Cook was asked again under cross-examination whether he understood the potential consequences of refusing to file his report and he again stated, “I don’t know exactly what the policy says. I read the policy a long time ago.”
6 Cook testified that he was told during training of his obligation to file reports and answer questions if ordered, but did not claim to have been told of the specific consequences of a failure to comply.
7 In his Supplemental Memorandum, Cook represents that he “heard a chief threaten to fire another deputy if the deputy did not write a report immediately.” (Def.’s Supp. Mem. at 7.) In fact, Cook testified that “Deputy Christian told [him] he was notified by the chief that he would be fired if he didn’t write [a statement] when they asked him to write it.”

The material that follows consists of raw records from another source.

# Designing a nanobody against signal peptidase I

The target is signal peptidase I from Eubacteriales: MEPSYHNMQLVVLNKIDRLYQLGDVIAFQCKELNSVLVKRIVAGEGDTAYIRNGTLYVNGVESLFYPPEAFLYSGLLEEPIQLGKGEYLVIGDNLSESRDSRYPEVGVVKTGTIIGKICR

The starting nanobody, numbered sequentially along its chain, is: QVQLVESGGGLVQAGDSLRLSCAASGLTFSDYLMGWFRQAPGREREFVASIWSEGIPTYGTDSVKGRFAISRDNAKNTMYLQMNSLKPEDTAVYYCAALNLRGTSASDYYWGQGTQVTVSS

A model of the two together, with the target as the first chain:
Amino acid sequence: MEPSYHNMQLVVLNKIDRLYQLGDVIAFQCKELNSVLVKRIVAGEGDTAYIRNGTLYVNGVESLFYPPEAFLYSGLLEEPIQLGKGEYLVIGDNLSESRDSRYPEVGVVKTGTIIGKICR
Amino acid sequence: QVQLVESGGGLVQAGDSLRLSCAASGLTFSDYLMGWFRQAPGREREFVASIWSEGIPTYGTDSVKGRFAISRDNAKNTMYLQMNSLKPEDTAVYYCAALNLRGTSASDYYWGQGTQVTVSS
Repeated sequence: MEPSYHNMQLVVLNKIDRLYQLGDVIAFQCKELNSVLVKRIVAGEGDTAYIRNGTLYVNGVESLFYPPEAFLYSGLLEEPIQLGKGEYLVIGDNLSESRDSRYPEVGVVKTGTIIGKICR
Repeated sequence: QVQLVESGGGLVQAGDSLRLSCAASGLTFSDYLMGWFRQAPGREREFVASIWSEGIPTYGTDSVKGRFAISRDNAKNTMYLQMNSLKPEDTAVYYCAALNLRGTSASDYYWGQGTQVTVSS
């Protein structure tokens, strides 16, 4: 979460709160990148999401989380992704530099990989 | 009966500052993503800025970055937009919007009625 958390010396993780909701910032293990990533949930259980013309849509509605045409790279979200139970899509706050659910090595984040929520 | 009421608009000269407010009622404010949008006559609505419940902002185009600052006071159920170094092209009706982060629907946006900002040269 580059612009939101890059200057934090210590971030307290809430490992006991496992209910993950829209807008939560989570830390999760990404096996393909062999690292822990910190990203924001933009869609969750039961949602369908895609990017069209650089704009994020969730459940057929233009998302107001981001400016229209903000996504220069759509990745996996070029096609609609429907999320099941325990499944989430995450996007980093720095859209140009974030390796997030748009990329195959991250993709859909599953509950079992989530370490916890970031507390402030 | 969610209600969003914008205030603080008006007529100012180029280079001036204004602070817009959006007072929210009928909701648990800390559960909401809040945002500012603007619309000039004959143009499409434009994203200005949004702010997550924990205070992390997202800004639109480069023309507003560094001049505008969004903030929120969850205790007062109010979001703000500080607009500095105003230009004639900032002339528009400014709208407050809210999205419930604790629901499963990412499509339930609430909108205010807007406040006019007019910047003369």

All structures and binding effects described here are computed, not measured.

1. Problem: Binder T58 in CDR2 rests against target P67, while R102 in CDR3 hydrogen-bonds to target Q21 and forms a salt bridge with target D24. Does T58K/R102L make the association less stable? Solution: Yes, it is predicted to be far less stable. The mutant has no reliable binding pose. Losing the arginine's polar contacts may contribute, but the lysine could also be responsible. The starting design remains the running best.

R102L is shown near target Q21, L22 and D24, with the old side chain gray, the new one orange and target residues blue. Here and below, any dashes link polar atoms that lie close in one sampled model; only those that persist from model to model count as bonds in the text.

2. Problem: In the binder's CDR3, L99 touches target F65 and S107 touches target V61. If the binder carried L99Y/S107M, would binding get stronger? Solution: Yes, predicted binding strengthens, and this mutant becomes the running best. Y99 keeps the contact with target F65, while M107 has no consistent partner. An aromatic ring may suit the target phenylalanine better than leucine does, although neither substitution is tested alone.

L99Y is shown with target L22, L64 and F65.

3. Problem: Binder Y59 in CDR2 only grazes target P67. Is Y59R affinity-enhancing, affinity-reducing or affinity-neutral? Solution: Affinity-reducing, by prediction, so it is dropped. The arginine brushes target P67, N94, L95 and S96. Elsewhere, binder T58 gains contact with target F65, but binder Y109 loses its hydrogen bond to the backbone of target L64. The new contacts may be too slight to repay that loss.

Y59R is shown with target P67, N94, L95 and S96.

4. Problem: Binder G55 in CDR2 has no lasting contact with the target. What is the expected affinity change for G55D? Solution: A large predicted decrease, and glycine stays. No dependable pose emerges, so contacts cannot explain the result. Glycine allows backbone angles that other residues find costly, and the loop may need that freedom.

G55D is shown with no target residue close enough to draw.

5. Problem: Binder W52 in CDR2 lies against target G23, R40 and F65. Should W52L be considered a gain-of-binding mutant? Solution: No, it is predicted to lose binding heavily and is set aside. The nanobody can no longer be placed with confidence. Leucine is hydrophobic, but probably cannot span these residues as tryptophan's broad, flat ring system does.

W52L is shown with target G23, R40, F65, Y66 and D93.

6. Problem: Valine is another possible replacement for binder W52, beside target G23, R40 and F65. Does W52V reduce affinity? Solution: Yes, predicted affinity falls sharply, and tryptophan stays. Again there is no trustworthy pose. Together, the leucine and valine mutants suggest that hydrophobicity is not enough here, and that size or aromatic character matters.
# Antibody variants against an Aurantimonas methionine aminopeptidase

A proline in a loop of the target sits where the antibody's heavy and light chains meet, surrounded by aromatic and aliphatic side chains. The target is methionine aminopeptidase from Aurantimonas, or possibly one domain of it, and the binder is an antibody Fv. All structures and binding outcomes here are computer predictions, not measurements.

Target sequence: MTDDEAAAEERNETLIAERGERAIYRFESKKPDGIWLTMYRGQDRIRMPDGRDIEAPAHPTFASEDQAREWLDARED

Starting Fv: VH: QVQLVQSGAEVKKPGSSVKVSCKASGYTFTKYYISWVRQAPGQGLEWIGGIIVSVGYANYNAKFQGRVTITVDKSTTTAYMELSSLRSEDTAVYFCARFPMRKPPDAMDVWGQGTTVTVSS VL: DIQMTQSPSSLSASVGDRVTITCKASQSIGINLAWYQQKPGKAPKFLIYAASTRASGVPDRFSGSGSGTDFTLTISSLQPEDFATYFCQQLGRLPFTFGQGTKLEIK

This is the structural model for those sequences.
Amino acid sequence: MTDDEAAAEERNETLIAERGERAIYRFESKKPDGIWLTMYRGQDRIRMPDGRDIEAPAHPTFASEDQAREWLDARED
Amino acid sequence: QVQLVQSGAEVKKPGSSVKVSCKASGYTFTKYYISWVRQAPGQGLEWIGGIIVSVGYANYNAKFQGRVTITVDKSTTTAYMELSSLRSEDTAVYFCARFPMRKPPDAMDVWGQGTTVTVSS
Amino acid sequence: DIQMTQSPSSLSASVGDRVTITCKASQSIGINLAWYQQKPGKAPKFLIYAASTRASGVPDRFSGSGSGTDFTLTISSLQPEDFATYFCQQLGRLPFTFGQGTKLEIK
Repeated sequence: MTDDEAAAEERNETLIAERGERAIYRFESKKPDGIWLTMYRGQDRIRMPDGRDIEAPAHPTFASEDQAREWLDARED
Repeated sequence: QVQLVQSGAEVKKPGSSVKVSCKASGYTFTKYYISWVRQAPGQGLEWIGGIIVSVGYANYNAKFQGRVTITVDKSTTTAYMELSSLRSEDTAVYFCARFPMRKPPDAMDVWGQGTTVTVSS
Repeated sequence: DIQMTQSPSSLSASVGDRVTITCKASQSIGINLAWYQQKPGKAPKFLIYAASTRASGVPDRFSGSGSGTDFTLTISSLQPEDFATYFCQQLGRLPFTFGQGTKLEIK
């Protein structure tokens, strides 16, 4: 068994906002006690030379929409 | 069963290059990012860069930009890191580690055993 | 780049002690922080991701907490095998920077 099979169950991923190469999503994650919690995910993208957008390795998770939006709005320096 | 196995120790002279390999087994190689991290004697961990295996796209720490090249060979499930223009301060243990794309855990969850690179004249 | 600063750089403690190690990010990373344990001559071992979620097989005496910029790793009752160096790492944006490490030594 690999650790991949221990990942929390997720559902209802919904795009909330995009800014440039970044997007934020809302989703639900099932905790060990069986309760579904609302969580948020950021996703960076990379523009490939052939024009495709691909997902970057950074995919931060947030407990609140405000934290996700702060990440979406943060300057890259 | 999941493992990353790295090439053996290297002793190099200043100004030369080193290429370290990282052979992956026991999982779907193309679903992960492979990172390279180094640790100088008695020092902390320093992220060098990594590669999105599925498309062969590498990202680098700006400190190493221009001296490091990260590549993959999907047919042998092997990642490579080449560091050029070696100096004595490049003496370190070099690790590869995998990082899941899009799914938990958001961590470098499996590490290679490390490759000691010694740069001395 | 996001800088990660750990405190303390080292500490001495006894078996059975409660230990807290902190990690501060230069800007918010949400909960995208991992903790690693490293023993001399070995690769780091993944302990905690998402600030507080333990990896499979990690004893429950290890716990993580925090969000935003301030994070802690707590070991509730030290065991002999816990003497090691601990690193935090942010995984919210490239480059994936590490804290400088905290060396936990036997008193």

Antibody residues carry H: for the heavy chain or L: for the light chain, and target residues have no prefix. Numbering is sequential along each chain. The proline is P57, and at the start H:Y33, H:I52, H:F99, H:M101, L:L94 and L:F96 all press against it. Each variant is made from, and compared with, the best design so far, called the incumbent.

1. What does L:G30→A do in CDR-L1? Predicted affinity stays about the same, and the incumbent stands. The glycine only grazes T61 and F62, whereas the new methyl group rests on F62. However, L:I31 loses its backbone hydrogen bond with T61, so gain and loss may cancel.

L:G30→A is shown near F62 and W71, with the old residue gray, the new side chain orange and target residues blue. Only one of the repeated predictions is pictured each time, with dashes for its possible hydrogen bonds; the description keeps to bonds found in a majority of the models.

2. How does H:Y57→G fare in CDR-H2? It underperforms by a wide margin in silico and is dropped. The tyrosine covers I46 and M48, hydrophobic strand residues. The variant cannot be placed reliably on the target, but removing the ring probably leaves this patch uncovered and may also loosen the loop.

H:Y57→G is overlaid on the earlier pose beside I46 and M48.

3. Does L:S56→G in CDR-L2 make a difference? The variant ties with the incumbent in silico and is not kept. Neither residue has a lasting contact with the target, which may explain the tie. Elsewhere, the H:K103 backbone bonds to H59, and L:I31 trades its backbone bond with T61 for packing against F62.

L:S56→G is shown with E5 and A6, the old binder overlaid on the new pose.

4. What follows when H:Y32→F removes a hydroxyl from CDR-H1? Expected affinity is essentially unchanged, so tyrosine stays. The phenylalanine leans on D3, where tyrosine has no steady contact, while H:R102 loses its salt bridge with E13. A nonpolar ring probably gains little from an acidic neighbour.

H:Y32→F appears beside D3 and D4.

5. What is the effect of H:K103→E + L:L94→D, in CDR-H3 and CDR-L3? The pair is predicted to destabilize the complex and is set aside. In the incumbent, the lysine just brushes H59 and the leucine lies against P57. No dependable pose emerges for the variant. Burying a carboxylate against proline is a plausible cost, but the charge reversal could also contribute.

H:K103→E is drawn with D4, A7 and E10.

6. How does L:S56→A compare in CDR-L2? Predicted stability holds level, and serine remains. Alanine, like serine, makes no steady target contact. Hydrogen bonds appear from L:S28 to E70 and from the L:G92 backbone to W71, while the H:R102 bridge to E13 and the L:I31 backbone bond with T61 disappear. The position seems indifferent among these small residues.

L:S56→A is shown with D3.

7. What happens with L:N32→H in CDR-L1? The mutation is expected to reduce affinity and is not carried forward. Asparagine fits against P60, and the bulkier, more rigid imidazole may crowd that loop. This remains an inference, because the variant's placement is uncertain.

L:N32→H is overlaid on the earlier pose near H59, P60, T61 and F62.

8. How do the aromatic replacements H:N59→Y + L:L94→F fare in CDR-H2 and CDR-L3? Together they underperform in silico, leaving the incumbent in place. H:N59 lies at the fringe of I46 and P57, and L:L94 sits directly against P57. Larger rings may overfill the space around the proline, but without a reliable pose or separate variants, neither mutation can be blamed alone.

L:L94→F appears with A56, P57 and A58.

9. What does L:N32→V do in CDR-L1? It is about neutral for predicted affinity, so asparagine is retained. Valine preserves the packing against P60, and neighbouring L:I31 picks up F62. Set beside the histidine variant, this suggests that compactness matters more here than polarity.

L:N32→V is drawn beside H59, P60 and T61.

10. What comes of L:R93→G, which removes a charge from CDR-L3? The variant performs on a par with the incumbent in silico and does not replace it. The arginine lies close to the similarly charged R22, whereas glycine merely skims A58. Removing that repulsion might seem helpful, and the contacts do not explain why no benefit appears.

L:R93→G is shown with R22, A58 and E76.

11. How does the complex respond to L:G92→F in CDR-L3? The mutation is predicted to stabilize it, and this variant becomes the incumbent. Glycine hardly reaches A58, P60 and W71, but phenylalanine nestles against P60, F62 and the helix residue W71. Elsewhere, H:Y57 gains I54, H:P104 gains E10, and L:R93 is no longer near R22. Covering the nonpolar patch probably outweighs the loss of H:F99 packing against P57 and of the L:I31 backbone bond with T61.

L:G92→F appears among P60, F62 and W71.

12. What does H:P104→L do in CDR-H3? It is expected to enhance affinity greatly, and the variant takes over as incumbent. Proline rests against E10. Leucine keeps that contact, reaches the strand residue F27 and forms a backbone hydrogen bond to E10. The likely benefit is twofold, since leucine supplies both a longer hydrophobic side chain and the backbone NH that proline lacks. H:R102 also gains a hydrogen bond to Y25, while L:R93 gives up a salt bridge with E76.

8 Cook represents in his Supplemental Memorandum that he learned about Christian’s situation prior to the alleged incident involving Omar Hunter. (Def.’s Supp. Mem. at 7.) This is inconsistent with his testimony. At the evidentiary hearing, Cook first said that he didn’t “know the exact timing [of that conversation], a couple years ago, two years ago,” but thought it “was after” August 2005. A few moments later, Cook revised his position and said he “[thought] that [conversation] was before ‘05.” Finally, he said, “I don’t know exactly, but possibly early 05.”
9 In fact, given Cook’s concession at the evidentiary hearing that Rivers’s request for the Field Report was not unusual because his request for these reports was part of the daily routine in the cell block, Cook’s argument that he felt coerced can only apply to Rivers’s direction to write the USM-133 Use of Force Report. Given the fact that Cook’s statement in the two forms is identical, it is somewhat illogical for Cook to argue that the first statement was not a product of coercion but the second one was, as “the cat was out of the bag” before he even wrote the USM-133.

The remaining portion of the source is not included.